#### HOW TO COMPLETE THIS TASK:
Transcribe nothing except the lines below that run from the one with "Phe101Thr among target" to the one with "Ile103Leu/Leu105Val near target", ends included, and do not copy any picture.

#### EXCERPTED RECORDS:

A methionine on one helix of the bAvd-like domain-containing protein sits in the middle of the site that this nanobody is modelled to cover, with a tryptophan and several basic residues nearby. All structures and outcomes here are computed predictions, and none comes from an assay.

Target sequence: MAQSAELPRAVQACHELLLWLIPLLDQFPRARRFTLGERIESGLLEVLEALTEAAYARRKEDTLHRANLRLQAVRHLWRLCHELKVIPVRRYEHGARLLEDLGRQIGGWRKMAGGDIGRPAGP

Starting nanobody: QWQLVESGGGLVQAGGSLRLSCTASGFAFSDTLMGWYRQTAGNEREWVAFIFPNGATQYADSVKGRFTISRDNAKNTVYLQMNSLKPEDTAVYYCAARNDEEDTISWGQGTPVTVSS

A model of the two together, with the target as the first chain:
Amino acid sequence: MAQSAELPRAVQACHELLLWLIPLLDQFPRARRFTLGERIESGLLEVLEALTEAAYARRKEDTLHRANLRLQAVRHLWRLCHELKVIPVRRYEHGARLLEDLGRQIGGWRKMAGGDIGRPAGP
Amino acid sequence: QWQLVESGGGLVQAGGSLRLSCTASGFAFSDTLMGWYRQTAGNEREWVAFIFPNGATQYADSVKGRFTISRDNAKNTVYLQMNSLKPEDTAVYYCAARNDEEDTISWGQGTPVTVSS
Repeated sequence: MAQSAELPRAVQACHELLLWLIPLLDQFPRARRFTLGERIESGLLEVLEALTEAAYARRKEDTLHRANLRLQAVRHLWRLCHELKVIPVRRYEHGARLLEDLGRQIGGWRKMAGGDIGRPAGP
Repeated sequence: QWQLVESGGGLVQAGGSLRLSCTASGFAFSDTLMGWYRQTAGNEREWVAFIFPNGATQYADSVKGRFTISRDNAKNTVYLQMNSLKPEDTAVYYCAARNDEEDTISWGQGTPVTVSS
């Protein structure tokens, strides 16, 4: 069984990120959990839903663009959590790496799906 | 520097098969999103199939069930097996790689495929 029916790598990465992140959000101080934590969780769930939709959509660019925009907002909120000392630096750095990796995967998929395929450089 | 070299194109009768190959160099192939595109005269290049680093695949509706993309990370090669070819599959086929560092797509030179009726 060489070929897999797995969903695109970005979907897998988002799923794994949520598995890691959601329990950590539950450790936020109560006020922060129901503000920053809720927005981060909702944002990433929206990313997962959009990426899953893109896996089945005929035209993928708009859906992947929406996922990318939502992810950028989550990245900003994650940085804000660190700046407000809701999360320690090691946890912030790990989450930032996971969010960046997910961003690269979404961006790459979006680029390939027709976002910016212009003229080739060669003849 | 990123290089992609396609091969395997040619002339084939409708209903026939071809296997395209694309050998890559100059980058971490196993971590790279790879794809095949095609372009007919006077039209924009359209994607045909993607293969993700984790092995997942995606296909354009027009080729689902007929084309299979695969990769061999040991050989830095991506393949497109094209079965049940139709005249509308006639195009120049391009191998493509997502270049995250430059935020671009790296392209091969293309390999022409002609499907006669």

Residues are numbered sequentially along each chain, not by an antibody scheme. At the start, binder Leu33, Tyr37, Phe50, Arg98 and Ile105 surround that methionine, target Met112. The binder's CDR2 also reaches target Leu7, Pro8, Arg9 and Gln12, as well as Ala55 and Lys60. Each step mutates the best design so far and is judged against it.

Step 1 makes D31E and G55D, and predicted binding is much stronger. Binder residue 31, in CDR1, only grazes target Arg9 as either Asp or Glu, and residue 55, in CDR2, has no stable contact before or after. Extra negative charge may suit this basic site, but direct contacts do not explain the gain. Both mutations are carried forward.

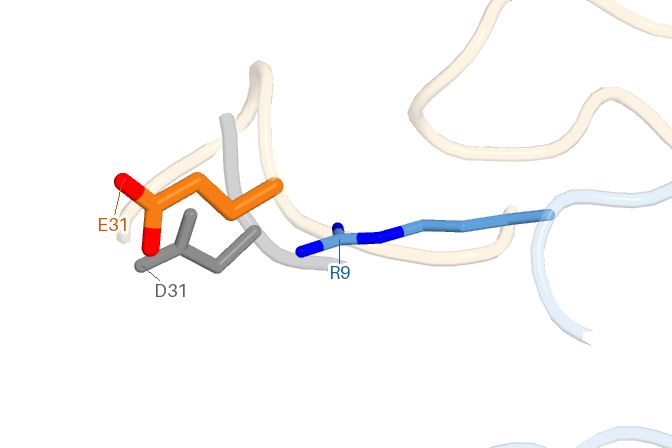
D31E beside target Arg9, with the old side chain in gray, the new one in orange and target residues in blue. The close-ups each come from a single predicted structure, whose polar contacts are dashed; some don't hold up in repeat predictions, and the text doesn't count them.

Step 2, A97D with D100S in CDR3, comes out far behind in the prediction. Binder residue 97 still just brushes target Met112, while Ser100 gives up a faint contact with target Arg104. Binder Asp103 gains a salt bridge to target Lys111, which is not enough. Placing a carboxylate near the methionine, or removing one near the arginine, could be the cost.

...

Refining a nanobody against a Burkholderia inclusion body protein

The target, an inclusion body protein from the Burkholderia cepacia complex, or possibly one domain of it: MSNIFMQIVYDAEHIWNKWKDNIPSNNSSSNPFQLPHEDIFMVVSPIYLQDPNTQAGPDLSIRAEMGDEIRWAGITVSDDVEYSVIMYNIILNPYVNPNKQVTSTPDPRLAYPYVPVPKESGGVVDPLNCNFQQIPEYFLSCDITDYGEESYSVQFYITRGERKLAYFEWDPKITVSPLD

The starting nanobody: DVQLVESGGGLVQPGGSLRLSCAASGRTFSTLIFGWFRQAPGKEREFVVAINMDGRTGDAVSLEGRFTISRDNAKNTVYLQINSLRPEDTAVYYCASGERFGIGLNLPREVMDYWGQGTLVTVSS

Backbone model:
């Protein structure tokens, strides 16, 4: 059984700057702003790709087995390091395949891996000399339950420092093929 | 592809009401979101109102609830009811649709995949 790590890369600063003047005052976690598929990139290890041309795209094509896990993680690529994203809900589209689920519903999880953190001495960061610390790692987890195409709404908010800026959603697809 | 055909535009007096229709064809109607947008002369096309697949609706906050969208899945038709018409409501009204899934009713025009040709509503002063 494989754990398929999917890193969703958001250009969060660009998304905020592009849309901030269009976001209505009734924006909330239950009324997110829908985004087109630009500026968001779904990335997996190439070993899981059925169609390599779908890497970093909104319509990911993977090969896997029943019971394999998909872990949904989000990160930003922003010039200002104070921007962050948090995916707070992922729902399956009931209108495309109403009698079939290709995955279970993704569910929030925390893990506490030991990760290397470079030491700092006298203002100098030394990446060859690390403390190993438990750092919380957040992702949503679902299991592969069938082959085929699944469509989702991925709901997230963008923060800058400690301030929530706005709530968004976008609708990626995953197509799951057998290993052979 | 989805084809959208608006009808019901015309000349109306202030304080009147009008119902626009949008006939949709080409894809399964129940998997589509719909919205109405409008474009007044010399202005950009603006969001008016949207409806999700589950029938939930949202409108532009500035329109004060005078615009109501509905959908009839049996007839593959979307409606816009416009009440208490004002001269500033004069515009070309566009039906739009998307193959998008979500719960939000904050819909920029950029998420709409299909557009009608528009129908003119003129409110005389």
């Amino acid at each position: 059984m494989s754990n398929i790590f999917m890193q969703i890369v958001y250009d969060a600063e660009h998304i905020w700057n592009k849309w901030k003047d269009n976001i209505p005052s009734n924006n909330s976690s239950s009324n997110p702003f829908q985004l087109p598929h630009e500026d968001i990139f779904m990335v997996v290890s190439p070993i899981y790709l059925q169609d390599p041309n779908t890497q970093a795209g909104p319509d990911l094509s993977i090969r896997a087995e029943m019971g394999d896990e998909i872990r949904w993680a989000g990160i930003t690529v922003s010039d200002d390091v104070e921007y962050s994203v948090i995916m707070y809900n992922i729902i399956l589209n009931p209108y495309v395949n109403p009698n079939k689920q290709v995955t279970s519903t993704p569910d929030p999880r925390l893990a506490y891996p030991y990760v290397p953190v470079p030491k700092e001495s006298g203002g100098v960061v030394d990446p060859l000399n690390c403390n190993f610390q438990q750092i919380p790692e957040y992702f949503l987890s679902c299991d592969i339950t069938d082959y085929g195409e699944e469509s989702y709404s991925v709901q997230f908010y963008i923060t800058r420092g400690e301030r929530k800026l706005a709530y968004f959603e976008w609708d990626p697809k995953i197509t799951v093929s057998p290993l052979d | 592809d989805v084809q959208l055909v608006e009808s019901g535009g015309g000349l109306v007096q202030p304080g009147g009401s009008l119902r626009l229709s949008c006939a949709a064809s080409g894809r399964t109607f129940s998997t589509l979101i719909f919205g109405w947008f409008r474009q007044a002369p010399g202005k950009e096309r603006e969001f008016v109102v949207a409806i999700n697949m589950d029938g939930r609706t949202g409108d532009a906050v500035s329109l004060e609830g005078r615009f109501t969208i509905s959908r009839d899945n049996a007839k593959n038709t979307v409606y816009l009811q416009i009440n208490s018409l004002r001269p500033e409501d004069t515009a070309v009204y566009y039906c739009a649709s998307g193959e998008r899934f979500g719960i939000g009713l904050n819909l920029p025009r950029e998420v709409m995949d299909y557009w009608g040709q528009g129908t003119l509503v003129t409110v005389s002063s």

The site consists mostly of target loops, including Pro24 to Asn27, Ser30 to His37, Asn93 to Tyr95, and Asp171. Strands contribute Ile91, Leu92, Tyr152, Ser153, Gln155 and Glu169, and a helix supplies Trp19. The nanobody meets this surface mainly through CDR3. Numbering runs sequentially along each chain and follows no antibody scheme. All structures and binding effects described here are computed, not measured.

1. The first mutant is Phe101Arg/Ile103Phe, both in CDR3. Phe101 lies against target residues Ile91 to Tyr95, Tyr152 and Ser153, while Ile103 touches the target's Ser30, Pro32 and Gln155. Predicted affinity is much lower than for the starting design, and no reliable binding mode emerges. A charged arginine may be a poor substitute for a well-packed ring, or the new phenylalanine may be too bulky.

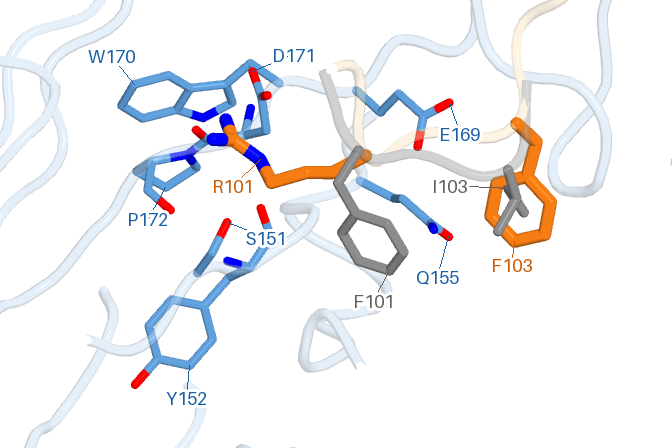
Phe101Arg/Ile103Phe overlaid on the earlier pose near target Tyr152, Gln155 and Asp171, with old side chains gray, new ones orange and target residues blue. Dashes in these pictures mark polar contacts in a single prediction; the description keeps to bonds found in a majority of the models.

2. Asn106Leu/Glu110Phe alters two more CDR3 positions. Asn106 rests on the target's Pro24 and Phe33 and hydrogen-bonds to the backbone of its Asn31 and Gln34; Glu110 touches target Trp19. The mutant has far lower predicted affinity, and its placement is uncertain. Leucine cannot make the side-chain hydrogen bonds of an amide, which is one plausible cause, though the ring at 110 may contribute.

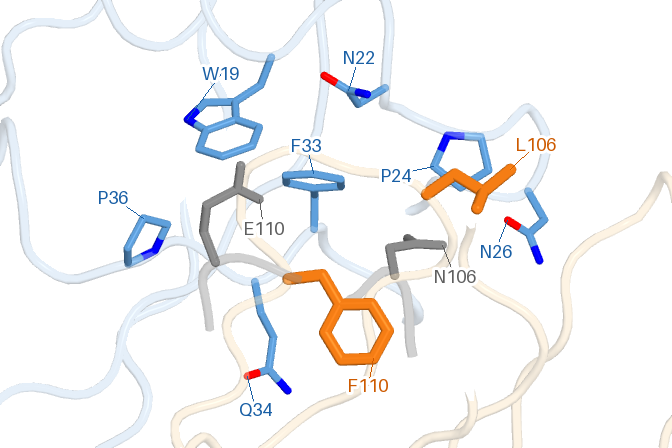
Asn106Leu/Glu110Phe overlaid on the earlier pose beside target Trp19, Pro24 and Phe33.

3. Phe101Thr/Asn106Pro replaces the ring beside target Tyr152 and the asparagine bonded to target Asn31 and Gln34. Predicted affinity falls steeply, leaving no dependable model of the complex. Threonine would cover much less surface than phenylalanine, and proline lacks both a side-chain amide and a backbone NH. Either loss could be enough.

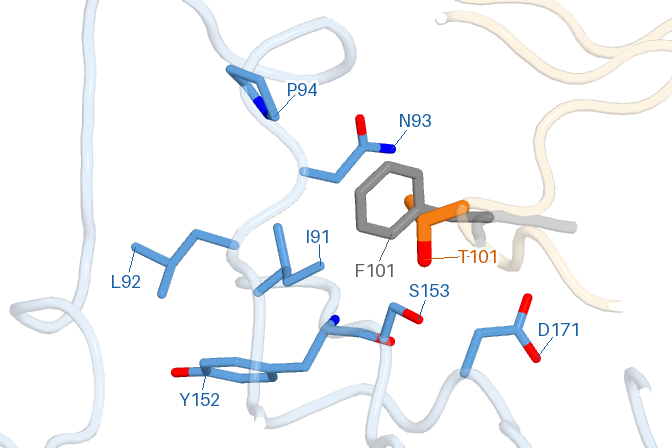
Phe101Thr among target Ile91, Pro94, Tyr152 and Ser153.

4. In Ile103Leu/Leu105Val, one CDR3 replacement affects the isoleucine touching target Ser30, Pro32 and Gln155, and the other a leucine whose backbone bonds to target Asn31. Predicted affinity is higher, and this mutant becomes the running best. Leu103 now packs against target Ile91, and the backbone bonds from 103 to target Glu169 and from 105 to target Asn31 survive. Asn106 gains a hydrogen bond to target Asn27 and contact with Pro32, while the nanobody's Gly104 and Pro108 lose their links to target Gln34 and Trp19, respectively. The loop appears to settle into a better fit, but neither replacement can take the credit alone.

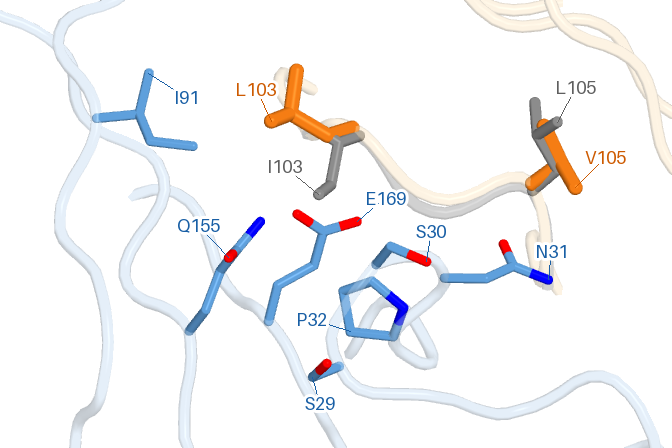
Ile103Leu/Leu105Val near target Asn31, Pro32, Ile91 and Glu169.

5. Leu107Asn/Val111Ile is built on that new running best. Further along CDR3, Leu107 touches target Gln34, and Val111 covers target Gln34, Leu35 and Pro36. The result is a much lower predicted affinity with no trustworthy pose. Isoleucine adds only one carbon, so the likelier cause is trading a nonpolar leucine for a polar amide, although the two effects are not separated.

#### ANSWER TO THIS EXERCISE:
Phe101Thr among target Ile91, Pro94, Tyr152 and Ser153.

4. In Ile103Leu/Leu105Val, one CDR3 replacement affects the isoleucine touching target Ser30, Pro32 and Gln155, and the other a leucine whose backbone bonds to target Asn31. Predicted affinity is higher, and this mutant becomes the running best. Leu103 now packs against target Ile91, and the backbone bonds from 103 to target Glu169 and from 105 to target Asn31 survive. Asn106 gains a hydrogen bond to target Asn27 and contact with Pro32, while the nanobody's Gly104 and Pro108 lose their links to target Gln34 and Trp19, respectively. The loop appears to settle into a better fit, but neither replacement can take the credit alone.

Ile103Leu/Leu105Val near target Asn31, Pro32, Ile91 and Glu169.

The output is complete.